A pair of works, the String Trios in A minor Op. 77b and D minor, Op. 141b, shows the variety of Reger’s creativity. After positioning himself as an extremely progressive composer while he was in Munich in 1903/04, where he wrote his works from Opp. 70 to 75, among them a wild violin sonata and a daring string quartet, he advocated an aesthetic change. “It is absolutely clear to me that what our present age lacks is a Mozart”, wrote Reger at the beginning of June 1904 and announced that the “first fruit of that realisation” would be a Flute Serenade (Op. 77a) and a String Trio (Op. 77b). Mozart, who was for Reger a completely Rococo musician, was the epitome for him of compositional fluency and musicianly enthusiasm and so was the antidote to the technically overloaded music of Reger’s time. Accordingly, the String Trio in A minor, Op. 77b, is written in a style of emphatic simplicity and yet it is, as he himself remarked, “absolutely not un-Regerlike”. His typical stylistic refinements, surprises of metre, curious harmonies and interesting partwriting, are here concealed in finesse. After the first performance of the Trio in Munich Rudolf Louis suspected that “...Reger had allowed himself a carnival joke, had put on the mask of the classicists” and also “...had written for the present instead of exclusively for the distant future”. All in all, a stylistic change is less easy to detect than a trend, which is sometimes more, sometimes less, evident. Furthermore, Reger also wrote highly-complicated works and endeavoured above all to achieve increasing plasticity and clarity, as the piano quartets of 1910 and 1914 demonstrate.

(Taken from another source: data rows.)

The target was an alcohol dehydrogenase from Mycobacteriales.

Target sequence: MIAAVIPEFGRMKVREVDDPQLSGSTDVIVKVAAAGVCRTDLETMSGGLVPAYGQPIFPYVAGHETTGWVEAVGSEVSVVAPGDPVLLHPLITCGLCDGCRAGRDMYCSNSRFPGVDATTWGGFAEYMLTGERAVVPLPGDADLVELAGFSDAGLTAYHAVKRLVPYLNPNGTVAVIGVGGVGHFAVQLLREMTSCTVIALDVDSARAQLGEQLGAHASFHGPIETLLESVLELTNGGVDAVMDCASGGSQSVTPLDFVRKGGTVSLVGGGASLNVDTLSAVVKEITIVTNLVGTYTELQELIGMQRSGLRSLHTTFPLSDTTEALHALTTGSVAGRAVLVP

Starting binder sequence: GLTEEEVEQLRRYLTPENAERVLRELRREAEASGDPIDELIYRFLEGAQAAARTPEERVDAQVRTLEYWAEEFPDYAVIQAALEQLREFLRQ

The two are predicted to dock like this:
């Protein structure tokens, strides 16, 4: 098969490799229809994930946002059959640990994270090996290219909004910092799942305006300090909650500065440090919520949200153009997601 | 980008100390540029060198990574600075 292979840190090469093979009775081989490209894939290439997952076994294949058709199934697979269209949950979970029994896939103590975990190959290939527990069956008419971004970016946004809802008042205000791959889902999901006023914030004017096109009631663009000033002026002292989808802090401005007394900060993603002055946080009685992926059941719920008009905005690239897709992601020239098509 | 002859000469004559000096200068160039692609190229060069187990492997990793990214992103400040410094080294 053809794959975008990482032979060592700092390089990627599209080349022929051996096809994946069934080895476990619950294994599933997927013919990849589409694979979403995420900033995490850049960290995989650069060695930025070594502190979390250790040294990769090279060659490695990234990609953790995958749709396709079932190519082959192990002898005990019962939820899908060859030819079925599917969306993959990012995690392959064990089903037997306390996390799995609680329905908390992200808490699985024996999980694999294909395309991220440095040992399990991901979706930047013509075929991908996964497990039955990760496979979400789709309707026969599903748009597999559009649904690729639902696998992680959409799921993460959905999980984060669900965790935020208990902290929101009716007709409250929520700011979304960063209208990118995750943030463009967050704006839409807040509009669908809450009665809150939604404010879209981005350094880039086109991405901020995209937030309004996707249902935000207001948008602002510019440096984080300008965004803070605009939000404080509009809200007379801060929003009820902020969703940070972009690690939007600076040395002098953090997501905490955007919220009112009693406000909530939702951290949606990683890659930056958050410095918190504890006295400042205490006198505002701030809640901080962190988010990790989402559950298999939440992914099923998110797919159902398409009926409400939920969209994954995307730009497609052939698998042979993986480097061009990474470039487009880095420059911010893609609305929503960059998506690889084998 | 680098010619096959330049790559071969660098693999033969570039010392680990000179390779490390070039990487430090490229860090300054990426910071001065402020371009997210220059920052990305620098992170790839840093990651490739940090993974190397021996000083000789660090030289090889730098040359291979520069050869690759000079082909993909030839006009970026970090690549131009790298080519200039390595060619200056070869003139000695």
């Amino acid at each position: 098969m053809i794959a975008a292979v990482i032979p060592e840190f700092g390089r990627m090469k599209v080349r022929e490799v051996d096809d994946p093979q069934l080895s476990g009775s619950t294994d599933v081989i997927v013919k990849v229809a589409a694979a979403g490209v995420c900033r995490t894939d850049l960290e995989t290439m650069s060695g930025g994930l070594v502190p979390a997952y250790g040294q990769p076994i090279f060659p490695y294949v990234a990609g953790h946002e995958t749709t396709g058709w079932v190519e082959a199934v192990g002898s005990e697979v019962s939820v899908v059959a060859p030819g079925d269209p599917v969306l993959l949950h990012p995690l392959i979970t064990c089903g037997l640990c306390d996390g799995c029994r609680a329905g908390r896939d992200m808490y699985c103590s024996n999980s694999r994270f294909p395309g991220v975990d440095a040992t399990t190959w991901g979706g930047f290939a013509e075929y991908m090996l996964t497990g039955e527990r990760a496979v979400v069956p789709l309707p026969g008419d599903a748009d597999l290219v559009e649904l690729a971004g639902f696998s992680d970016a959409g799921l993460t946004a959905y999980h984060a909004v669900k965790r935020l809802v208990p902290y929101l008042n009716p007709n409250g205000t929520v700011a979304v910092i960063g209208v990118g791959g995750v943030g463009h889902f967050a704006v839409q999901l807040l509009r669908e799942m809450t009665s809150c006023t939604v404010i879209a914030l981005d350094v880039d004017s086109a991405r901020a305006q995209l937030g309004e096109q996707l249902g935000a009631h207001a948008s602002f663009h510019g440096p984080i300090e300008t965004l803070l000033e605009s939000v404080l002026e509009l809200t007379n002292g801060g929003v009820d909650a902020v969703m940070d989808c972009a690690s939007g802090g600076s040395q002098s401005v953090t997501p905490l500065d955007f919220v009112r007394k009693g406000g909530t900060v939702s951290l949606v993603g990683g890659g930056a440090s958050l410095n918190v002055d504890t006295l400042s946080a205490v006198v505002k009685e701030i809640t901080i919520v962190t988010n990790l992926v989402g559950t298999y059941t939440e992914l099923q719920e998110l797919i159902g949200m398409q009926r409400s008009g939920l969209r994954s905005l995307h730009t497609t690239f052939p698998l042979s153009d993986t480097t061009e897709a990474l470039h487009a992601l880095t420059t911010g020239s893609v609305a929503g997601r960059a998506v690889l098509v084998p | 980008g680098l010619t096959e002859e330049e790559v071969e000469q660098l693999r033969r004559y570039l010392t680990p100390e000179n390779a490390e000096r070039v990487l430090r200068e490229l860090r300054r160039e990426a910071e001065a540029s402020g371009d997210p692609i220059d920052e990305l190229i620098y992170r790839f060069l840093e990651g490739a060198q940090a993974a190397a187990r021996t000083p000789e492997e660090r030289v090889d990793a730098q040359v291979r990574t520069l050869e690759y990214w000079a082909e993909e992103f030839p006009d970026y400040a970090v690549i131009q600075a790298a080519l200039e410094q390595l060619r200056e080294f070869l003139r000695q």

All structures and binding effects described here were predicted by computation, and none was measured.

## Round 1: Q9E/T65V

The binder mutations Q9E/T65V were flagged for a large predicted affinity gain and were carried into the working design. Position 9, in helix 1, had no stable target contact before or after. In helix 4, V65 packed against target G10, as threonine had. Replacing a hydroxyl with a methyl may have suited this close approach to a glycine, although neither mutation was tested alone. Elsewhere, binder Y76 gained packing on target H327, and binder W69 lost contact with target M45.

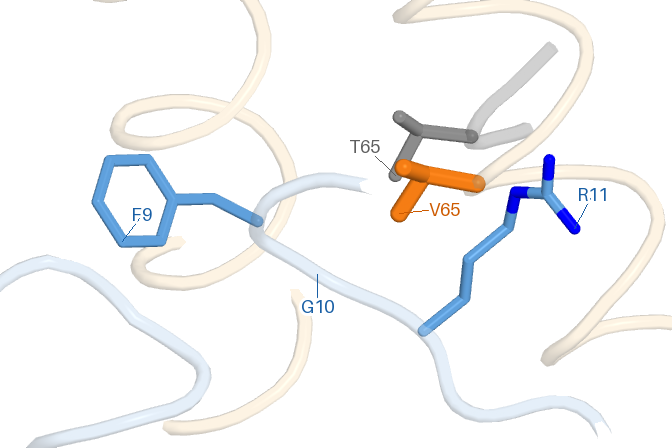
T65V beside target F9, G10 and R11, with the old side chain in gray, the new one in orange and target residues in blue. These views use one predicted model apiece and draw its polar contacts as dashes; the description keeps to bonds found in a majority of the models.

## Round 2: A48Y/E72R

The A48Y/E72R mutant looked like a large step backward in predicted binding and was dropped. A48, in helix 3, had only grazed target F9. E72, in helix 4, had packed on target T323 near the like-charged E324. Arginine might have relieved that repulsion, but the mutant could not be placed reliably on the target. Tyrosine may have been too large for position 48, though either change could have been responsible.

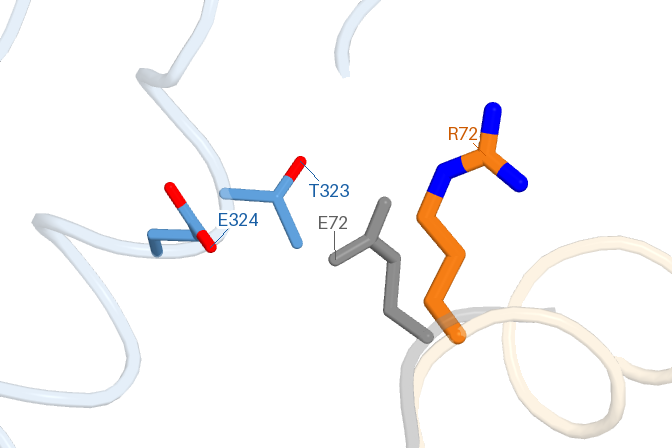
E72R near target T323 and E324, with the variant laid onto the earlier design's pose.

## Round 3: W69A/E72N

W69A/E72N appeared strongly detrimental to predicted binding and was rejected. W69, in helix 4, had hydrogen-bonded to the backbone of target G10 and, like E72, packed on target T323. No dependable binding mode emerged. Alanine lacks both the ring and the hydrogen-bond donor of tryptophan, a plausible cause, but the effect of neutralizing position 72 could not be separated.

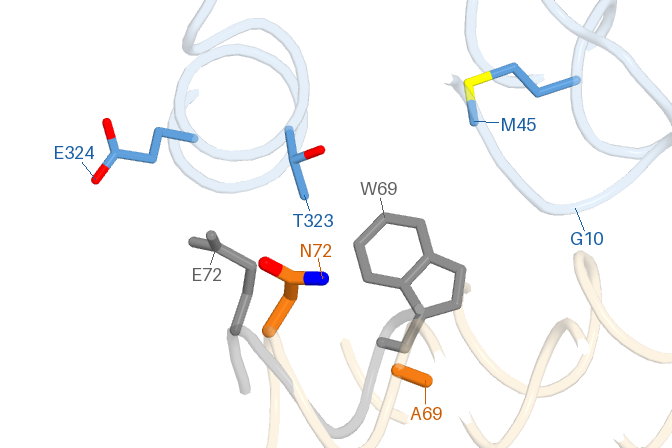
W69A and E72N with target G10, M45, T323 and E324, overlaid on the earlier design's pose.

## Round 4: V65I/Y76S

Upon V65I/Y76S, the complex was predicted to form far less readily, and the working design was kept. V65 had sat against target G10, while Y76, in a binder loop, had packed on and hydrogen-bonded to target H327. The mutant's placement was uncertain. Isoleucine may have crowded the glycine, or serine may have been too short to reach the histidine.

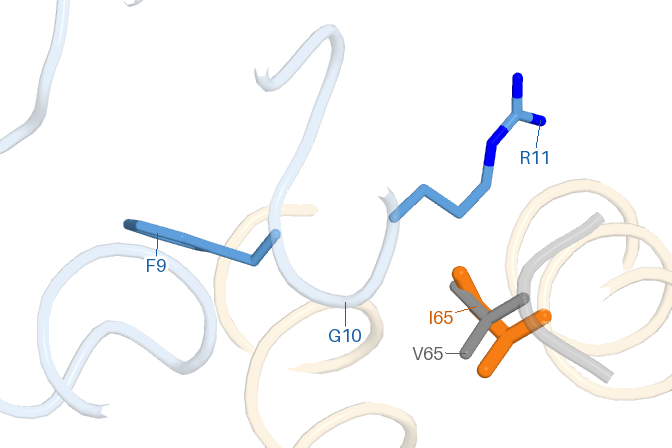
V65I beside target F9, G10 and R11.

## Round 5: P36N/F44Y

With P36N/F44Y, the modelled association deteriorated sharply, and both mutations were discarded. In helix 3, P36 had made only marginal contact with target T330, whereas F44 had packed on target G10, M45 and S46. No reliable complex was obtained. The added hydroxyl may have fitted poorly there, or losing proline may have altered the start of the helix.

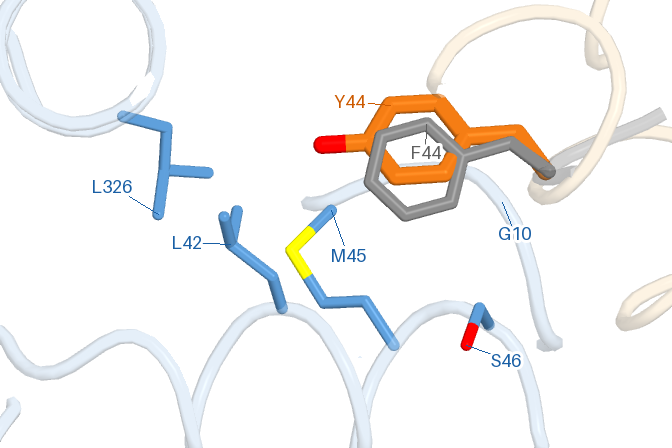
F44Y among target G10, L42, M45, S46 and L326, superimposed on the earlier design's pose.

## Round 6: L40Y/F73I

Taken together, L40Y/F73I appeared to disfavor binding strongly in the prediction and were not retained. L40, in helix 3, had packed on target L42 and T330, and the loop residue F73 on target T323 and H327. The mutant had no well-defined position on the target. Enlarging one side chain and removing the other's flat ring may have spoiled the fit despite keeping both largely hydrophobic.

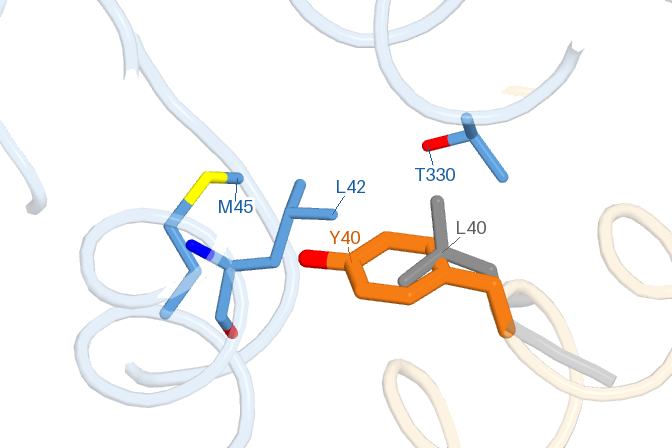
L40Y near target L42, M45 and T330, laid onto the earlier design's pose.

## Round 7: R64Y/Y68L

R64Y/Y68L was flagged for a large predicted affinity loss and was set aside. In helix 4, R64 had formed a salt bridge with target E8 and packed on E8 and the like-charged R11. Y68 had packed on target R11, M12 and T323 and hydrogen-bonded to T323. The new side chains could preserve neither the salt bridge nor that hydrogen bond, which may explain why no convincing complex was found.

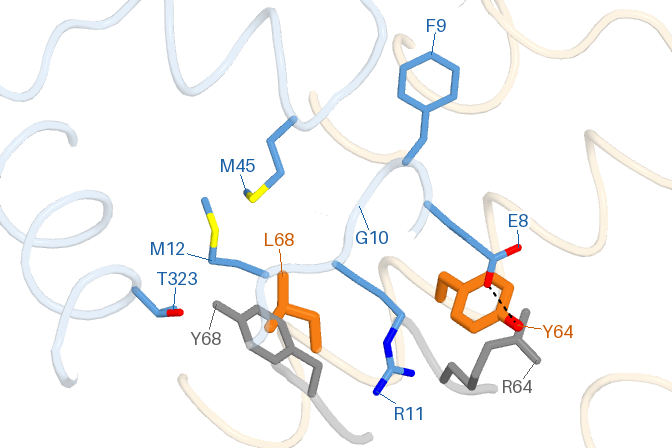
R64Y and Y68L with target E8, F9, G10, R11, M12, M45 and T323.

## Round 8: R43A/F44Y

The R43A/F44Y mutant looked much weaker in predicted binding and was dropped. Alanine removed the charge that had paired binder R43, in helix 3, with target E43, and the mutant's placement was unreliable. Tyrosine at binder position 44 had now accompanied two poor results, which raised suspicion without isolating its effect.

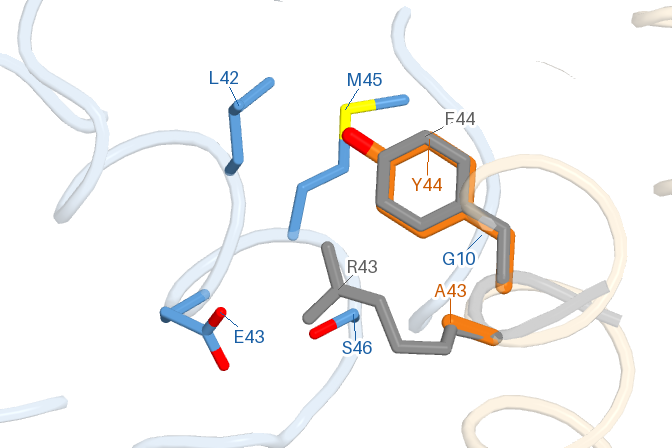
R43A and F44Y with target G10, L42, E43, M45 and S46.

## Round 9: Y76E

After he moved to the university town of Jena in the spring of 1915 Reger announced: “Now begins the free Jena style”. He felt himself liberated, both from the demands of his previous post, and from the pressure of being a representative of the avant-garde. For a few months he was also free from giving concerts, so that a large number of his late works were written in an unaccustomed state of domestic peace. This retreat into his own private world, however, brought with it traits of resignation: he wanted no part of the breakdown of tonality which Arnold Schoenberg had brought about; tonality had become a function of Reger’s own coordinating system. As a self-confessed loner, Reger remained true to himself and tried to improve with each work. So it is no surprise that, from 1904, he subjected his own aesthetic position to scrutiny and that he reconceived a Flute Serenade, Op. 141a, as a three-movement “miniature chamber music” String Trio in D minor, Op. 141b [8.570786]. “The work is really good”, Reger declared contentedly. In fact, the String Trio, with its melodious variation movement and graceful final fugue really is “genuine Reger” which, in spite of its constraints, sums up the sonority of his late work.

Susanne Popp
English version by David Stevens

 

[Note]
[1] The second disc, comprising the Piano Quartet in A minor, Op. 133 and the String Trio in D minor, Op. 141b, will be released on Naxos 8.570786.